The same goes for the resurrection. As I sat in church this morning and celebrated the most important day in all of human history, I guessed that the last time I stopped to ponder the act of Jesus literally triumphing over death, sin, and hell forever and in doing so ensuring that I will spend eternity experiencing unfathomable bliss in the presence of God was...last Easter. The irony here is almost stupidly rich. As I have asked God to give me a more complete picture of his character, I have neglected to turn even a smidgen of attention to the two most consequential manifestations of his character: the crucifixion and resurrection.

For as deeply theological as Paul seems to get at times, he frequently tries to bring our attention back to "the events of Holy Week." In fact, he tells the church in Corinth that if they neglect these truths, their belief amounts to nothing:

"Now, brothers and sisters, I want to remind you of the gospel I preached to you, which you received and on which you have taken your stand. By this gospel you are saved, if you hold firmly to the word I preached to you. Otherwise, you have believed in vain.

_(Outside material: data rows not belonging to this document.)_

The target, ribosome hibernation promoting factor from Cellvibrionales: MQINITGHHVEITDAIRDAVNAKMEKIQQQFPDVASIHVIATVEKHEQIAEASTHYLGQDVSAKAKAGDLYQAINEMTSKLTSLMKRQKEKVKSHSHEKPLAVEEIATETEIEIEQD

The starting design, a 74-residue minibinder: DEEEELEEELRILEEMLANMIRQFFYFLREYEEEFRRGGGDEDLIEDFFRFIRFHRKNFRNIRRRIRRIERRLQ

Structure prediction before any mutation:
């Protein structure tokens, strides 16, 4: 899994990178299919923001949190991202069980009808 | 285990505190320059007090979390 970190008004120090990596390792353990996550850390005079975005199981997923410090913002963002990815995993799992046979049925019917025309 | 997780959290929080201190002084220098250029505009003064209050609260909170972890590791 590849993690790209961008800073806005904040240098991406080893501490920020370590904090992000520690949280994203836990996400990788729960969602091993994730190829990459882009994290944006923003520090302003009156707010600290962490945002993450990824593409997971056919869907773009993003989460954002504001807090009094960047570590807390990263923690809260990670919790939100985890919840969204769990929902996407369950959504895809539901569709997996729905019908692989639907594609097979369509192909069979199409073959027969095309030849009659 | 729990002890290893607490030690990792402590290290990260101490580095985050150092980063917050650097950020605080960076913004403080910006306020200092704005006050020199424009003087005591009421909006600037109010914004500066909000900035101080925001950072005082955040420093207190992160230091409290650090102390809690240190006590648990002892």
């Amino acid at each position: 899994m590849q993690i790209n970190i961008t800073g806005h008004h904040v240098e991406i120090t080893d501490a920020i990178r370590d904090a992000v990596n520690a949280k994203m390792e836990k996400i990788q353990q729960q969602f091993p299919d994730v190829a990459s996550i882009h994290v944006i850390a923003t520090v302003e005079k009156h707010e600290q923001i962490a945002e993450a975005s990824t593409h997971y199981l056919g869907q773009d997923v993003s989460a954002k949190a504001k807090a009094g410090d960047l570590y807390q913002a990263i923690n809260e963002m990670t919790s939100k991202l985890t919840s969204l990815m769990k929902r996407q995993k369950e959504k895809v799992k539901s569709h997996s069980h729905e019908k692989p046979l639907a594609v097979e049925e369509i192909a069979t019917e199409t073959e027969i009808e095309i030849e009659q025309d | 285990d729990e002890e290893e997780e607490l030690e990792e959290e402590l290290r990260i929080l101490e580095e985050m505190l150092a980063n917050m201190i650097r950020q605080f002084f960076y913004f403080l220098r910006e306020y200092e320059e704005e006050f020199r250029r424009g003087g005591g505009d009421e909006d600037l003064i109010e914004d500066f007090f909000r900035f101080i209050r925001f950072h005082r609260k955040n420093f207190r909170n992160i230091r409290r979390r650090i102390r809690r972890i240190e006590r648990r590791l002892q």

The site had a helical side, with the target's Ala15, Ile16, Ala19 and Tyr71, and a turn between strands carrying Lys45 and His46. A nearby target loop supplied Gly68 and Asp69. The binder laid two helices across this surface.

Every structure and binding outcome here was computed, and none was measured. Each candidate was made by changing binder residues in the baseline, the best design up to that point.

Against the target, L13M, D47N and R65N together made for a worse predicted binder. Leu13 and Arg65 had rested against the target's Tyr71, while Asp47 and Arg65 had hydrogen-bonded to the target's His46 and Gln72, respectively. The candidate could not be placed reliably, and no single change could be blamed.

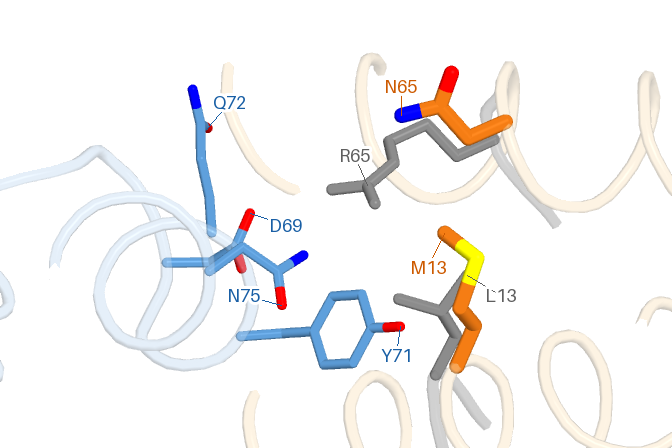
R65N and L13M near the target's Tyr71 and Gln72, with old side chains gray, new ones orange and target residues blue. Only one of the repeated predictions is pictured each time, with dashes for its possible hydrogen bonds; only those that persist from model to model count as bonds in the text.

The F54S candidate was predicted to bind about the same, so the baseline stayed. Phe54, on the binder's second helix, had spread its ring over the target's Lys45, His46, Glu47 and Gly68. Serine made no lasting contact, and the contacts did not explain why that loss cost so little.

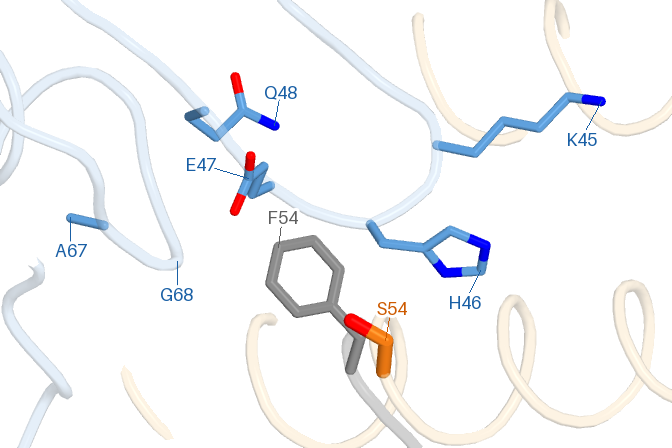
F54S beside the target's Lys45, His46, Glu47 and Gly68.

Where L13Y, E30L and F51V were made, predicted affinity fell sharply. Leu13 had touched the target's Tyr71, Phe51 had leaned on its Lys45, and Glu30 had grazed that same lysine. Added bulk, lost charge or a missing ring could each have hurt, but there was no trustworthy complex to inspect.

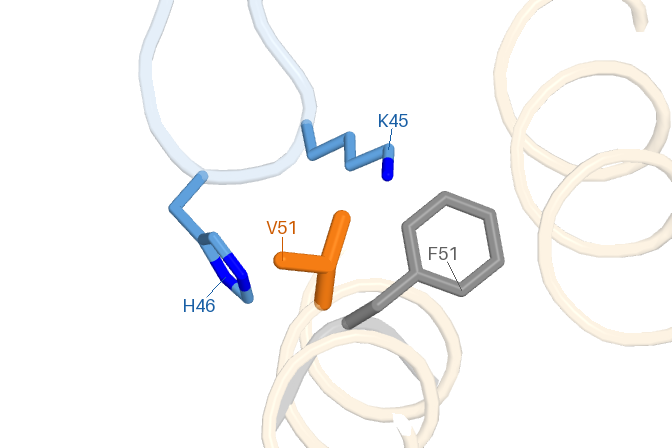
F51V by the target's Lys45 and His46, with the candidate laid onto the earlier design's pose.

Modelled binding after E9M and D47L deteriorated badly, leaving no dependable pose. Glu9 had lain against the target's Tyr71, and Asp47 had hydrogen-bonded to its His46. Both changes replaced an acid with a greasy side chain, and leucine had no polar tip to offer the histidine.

For what I received I passed on to you as of first importance: that Christ died for our sins according to the Scriptures, that he was buried, that he was raised on the third day according to the Scriptures, and that he appeared to Cephas, and then to the Twelve.-1 Corinthians 15:1-5

Clearly, Paul seems to think that out of all the things he's taught the Corinthians, the basic truths of the crucifixion and resurrection are the most important. This is the case for a number of reasons...and as my puny little brain finally came to realize during church this morning, chief among them is that the true character of God is on full display both at the cross and at the empty tomb.

The justified wrath of God toward sin is present at the cross.

The holiness and justice of God are present at the cross.

The unfathomable mercy of God is present at the cross.

God's love for even his enemies is present at the cross.

and...

The hope of Jesus Christ is present in the empty tomb.

The unshakable promise of eternal life is present in the empty tomb.

The guarantee that, someday, God will wipe every tear from our eyes and right every wrong that has ever happened to us is present at the empty tomb.

The death of death is present at the empty tomb.

This is our God. This is our God dying so that we may live. And this is our God giving himself to those he knew would spurn him regardless. And when I move from abstract discussions about God's character to contemplating the actual act of death, resurrection, and what it all means for me...I think that, just maybe, I can feel my heart starting to love Jesus in the way I've been searching for for so long.

I'm in a group chat with some friends here at IU that's entitled "Easter People." The name is clever, and is indicative of exactly what I think I want to become. I want to love Jesus with all that I am...and the only way I will ever be able to do that is to internalize the truth of Easter within myself to the point where it informs how I see the rest of reality. If A.W. Tozer is right that "What comes to mind when we think of God is the most important thing about us", then I'd like to add the slight addendum that what comes to mind when we think of Easter might be the second most important thing about us.

So yes, I am still seeking to love Jesus to the extent that he calls me to. And yes, I am seeking to do this by asking Him to increase my view of His character. But now, I want to do that by drinking deeply from not who I think God is, but who I know He is because of what He has done.

I want to become an Easter Person. Will you join me?

Comments

  1. This was amazing and I’m glad you found what you were looking for!